During the in-depth interview with Doug, which also was part of a fine story he wrote on Fox News’ website, I emphasized another important point I have made in the past few days: that in the bailout, some workers — notably those in the United Auto Workers — were more equal than others. In articles in National Review and the Daily Caller, my Competitive Enterprise Institute colleague Mark Beatty and I point out how the Obama administration’s “Team Auto” task force put 100,000 auto dealer jobs — a number approaching the total workforce at GM and Chrysler — at risk by pushing the auto companies to close more than 2,000 dealerships in a just a few months. By contrast, Mitt Romeny’s old private equity firm, Bain Capital, is taking heat for laying off 750 workers at GST Steel eight years after it acquired the company.
In the articles, Beatty and I detail how Neil Barofsky, former Special Inspector General for the Troubled Asset Relief Program (TARP), slams the dealer closings as completely arbitrary in his new book Bailout.

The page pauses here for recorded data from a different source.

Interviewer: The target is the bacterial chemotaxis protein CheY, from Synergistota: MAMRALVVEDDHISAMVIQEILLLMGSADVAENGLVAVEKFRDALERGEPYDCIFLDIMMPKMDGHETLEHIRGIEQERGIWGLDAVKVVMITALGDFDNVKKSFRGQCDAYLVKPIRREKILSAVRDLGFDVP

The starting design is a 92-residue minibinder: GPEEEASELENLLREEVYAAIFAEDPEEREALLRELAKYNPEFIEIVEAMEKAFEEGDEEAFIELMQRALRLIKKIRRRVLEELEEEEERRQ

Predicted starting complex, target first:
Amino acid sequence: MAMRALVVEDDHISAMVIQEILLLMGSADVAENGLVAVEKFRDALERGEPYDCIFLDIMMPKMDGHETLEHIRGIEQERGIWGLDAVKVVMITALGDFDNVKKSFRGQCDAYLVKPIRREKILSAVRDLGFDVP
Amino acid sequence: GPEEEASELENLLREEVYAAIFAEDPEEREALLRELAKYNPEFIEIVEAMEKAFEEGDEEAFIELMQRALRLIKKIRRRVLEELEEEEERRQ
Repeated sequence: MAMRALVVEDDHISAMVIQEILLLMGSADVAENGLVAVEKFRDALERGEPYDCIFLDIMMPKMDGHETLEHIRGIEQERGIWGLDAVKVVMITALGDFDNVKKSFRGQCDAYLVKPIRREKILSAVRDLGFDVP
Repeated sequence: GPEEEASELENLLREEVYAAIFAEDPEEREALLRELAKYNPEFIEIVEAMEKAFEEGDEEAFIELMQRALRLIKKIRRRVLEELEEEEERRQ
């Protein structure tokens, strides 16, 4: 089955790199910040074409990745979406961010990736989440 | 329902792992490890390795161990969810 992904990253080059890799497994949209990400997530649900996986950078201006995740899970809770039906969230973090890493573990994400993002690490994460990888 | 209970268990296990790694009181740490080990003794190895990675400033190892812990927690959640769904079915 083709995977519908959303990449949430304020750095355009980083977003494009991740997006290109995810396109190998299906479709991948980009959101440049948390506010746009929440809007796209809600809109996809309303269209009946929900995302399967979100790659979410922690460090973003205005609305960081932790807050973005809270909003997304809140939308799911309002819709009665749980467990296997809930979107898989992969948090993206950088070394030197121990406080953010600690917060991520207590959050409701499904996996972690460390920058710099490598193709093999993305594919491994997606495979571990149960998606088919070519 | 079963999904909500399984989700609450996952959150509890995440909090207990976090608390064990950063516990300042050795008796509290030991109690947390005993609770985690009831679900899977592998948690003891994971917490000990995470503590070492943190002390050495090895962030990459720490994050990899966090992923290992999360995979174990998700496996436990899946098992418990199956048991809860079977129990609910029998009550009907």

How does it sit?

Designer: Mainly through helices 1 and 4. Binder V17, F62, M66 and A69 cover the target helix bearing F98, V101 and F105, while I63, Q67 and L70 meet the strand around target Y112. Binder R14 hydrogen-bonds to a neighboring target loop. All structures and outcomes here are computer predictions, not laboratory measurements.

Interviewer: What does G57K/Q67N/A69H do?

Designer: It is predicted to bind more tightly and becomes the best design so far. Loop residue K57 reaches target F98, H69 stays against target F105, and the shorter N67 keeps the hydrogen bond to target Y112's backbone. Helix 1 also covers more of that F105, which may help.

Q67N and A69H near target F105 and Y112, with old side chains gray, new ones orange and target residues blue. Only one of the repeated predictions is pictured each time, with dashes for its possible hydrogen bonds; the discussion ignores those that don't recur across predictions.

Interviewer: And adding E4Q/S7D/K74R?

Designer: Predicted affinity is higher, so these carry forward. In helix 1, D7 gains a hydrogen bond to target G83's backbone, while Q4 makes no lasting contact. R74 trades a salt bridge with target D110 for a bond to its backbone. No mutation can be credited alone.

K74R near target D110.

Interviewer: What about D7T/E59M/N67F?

Barofsky, a Democrat whose critiques of other aspects of TARP have been praised in progressive outlets like the Huffington Post, writes that “relatively little thought had gone into Treasury’s determination that the dealership closings had to be immediate” and that a cost-savings estimate wasn’t performed until a few weeks after the closures were announced. Indeed, it’s unclear that any significant cost savings were achieved, as dealers impose no direct cost to automakers; it is just believed that excess dealerships reduce auto demand. Barofsky reports that after “interviewing many of the same experts Treasury had consulted,” his group of auditors “found remarkably little support for the auto team’s determination that the viability of GM and Chrysler depended on their closing so many dealerships so quickly.”
All this comes at the same time The Daily Caller’s Matthew Boyle has uncovered emails that indicate direct intervention by the Obama Treasury Department to give UAW workers preferential treatment at one-time GM subsidiary Delphi, which manufactures auto parts. UAW workers there were given full pension benefits, while nonunion workers had their retirement plans slashed by as much as 70 percent.
And as I have written previously for Open Market and other outlets such as National Review, there is some fuzzy math going on with the auto jobs numbers. Jobs added, for instance, at the domestic plants of Toyota and Hyundai in right-to-work states far away from Detroit are included to pad the number of U.S. “auto industry jobs created” by the bailouts. Given this evidence, Beatty and I conclude that while a traditional, court-approved bankruptcy for the automakers would not have been cost-free for the economy, many blue-collar employees of dealerships and non-union manufacturing employees may have fared better than they did under the bailouts.